Es curioso que después, cuando sufrimos la pérdida de uno de esos seres queridos a los que, mientras aún vivía, arrinconamos tan fácilmente, nos duela su marcha y nos entren las ganas de buscar entre sus cosas para sentir que no le hemos perdido del todo. Entonces queremos atesorar sus fotos y los objetos que le acompañaron buena parte de su vida. Y lamentamos tener que resignarnos a no verle nunca más y a no tener más momentos para recordar con esa persona.

Creer que nos queda mucho tiempo por vivir y que ya encontraremos el momento para celebrar juntos algo en el futuro es uno de los peores errores que podemos cometer en la vida.
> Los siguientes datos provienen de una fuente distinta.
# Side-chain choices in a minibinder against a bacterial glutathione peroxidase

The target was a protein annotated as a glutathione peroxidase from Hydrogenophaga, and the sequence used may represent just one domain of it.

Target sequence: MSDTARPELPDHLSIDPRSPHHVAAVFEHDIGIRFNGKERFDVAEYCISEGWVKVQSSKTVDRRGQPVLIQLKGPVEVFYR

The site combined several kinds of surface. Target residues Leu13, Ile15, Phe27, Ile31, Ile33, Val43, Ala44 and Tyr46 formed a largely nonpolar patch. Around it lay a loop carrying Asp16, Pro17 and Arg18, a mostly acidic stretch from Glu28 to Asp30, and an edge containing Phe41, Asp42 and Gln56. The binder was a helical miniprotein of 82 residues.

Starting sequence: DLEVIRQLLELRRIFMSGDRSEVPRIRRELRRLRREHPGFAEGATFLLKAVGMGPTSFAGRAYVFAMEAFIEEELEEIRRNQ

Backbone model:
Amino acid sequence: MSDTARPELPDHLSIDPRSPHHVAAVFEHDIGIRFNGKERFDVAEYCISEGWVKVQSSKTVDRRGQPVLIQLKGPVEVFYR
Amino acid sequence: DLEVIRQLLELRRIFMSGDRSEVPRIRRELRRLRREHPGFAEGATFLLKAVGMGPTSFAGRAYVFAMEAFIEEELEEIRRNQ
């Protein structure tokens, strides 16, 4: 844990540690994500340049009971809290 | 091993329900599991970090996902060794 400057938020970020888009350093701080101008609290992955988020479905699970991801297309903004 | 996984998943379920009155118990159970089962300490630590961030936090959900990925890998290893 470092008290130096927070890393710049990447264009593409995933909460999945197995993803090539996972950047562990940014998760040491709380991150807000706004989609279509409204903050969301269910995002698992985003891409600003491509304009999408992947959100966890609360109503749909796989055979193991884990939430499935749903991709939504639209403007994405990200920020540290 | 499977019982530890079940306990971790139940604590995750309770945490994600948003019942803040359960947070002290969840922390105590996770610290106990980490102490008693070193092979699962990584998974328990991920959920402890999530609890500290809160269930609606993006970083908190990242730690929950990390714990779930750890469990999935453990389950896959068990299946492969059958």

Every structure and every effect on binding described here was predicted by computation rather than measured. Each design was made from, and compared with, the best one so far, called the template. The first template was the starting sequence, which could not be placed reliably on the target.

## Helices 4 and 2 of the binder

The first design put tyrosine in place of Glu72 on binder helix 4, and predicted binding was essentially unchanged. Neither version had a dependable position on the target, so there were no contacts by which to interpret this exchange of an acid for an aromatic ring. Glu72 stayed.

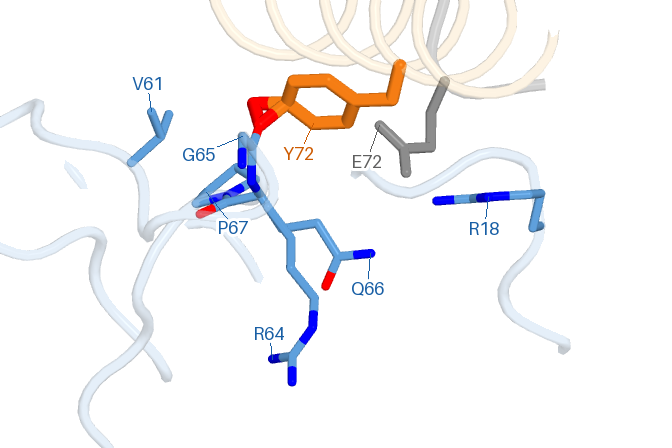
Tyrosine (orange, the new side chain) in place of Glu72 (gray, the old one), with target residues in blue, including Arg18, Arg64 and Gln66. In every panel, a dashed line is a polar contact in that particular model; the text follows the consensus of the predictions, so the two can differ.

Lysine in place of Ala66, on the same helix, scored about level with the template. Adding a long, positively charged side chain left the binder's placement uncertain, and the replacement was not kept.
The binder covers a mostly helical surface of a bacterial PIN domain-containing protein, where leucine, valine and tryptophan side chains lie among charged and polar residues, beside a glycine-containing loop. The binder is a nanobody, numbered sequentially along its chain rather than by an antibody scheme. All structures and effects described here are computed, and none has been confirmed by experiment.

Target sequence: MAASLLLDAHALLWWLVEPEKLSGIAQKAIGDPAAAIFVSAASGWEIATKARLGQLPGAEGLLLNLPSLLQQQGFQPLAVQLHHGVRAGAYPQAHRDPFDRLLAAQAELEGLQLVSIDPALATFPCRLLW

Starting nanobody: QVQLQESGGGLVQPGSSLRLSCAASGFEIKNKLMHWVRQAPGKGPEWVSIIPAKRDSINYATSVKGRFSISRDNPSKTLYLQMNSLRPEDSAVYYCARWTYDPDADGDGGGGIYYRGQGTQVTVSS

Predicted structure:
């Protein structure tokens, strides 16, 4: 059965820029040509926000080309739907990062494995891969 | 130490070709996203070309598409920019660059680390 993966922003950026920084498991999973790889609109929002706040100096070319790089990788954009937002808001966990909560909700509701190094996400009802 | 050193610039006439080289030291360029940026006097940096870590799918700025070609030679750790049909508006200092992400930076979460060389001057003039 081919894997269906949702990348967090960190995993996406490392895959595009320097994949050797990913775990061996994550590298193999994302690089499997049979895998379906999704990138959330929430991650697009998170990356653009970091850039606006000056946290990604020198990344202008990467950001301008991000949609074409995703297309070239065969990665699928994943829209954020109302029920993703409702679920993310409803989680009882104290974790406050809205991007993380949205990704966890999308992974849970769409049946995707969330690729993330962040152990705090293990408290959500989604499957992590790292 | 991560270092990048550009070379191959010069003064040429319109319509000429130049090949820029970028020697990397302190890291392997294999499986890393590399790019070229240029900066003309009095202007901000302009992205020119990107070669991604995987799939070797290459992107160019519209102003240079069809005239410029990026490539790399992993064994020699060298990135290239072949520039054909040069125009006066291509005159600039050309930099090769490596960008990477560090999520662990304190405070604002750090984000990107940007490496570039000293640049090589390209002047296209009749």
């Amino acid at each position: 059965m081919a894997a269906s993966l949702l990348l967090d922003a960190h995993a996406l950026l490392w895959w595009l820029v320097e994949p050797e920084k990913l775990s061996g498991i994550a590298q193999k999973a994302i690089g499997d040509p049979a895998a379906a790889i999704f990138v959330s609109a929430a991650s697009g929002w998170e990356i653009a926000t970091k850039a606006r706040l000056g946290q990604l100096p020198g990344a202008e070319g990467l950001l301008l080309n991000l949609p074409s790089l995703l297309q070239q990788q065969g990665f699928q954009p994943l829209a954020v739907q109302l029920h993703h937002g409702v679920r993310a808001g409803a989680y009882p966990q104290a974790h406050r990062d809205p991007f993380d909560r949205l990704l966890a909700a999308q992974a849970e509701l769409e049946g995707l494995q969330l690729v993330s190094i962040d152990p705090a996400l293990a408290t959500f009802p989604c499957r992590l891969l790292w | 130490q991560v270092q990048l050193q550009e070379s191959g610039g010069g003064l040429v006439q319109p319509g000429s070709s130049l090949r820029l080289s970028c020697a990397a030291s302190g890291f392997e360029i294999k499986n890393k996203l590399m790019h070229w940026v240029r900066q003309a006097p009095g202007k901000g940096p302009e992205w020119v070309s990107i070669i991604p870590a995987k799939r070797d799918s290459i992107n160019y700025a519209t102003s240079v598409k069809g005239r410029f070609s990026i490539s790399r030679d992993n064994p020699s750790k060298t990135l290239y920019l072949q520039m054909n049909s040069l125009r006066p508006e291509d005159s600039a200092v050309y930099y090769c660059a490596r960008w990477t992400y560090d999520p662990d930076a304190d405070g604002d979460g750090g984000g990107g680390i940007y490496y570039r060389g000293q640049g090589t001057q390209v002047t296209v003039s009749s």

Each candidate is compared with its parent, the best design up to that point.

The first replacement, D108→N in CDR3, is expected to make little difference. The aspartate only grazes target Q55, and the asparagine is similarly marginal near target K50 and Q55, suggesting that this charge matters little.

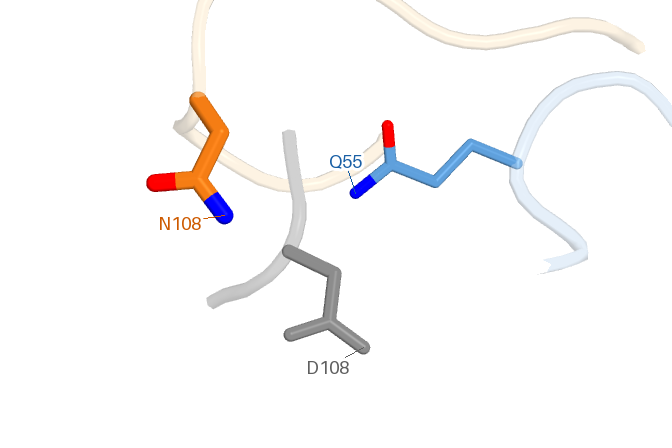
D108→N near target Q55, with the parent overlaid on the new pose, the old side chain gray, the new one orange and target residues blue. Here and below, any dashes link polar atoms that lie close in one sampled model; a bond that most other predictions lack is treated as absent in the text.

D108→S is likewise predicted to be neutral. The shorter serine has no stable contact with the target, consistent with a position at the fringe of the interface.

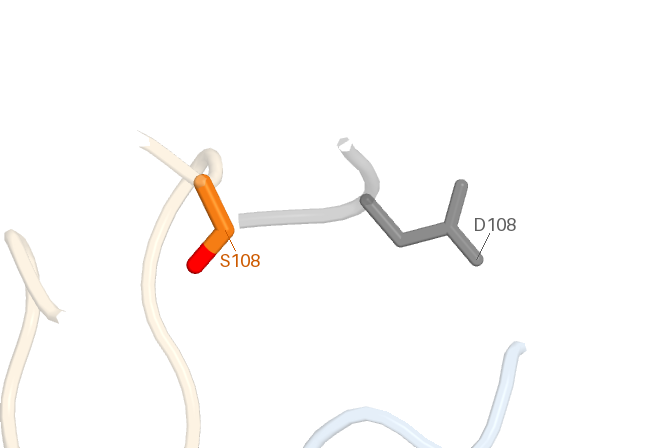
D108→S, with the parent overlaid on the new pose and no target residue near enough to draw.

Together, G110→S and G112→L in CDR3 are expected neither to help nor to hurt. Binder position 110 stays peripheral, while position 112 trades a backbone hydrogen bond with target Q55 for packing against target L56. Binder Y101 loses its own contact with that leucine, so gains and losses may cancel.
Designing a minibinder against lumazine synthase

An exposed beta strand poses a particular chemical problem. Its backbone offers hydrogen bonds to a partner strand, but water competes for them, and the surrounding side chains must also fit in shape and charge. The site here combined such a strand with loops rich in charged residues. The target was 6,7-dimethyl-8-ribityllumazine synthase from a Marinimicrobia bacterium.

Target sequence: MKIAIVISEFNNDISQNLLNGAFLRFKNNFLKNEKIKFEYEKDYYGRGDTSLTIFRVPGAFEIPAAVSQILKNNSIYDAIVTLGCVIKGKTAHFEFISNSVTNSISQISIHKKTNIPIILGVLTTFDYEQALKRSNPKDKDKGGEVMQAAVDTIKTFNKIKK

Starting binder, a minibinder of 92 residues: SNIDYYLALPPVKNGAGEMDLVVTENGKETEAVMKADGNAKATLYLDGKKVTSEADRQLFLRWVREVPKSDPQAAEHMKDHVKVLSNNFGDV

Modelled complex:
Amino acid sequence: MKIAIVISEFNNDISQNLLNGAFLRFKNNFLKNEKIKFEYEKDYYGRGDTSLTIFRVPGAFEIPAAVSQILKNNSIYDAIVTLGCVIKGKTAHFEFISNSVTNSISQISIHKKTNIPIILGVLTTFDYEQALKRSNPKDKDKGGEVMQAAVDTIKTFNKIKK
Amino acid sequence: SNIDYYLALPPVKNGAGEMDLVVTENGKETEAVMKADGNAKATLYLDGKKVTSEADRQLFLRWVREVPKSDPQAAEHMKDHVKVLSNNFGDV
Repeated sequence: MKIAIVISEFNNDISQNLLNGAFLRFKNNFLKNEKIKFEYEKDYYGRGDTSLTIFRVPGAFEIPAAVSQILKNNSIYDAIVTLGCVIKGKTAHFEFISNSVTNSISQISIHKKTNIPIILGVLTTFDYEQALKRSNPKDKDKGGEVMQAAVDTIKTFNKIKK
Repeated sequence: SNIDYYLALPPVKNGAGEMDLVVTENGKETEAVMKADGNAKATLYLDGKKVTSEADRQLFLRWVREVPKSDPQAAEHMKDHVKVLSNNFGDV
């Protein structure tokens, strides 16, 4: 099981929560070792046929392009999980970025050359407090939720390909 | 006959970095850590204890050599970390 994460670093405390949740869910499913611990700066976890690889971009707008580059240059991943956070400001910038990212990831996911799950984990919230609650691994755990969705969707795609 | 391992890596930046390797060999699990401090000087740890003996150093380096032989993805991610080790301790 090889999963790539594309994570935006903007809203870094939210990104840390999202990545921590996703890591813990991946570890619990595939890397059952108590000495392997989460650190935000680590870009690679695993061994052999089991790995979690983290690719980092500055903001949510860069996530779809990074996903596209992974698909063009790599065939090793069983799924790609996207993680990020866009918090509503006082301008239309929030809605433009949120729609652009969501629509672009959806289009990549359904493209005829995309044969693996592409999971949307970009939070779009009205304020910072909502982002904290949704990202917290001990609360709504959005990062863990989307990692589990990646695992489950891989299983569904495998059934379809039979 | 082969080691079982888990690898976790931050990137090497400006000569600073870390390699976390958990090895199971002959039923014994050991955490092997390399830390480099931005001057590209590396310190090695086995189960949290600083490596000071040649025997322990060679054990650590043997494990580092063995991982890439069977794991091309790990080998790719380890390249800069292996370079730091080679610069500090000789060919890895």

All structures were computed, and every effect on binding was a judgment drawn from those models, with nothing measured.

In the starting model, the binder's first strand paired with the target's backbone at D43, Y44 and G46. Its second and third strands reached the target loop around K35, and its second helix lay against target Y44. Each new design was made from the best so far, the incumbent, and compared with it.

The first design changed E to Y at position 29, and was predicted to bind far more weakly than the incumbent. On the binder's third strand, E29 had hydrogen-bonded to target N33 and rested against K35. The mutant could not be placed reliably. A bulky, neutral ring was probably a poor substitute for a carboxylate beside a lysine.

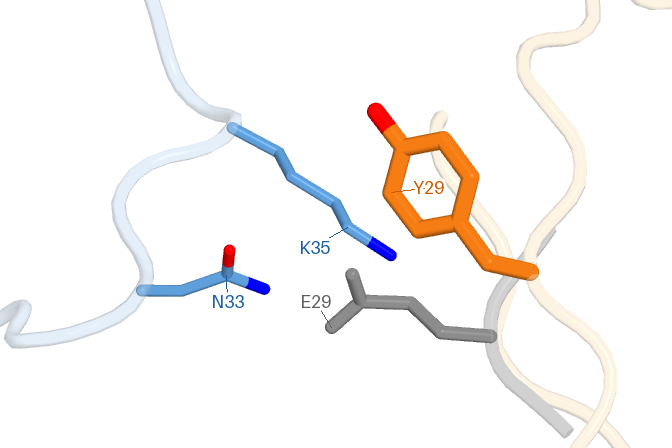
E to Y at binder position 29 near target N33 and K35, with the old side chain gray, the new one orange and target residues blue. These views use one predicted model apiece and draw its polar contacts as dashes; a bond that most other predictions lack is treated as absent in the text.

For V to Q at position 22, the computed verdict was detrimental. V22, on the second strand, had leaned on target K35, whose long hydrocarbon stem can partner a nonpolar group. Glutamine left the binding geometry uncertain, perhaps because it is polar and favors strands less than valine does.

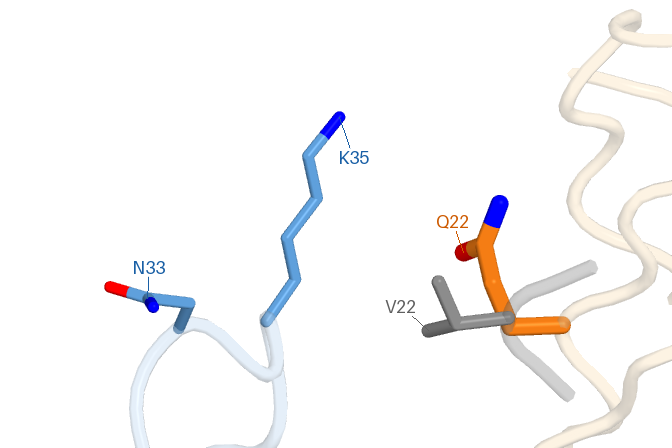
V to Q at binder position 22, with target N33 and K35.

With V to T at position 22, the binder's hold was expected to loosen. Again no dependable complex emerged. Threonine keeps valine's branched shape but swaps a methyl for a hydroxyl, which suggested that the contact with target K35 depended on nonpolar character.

Porque la vida es imprevisible y nunca tenemos la certeza de que mañana vamos a seguir aquí. Los sentimientos hacia las personas que nos importan de verdad no deberían aplazarse nunca, sino expresarse sin ningún pudor y sin ninguna reserva. Si queremos a alguien, mejor se lo decimos ahora, le abrazamos ahora, le besamos ahora, le pedimos disculpas ahora o le perdonamos ahora. No esperemos a que sea demasiado tarde y no podamos hacerlo nunca.


No esperemos a darnos cuenta de lo que sentimos cuando el objeto de esos sentimientos ya haya dejado de existir.

Las redes sociales están repletas de cartas a personas muertas. Cartas de amor, pero también de disculpa, de tiempo perdido, de arrepentimiento, de orgullos ofendidos y de mucho dolor. El dolor que nos queda cuando el otro o la otra ya no pueden escuchar lo que seguimos sintiendo por él o por ella. Todo lo que no se dice cuando toca cae en saco roto. 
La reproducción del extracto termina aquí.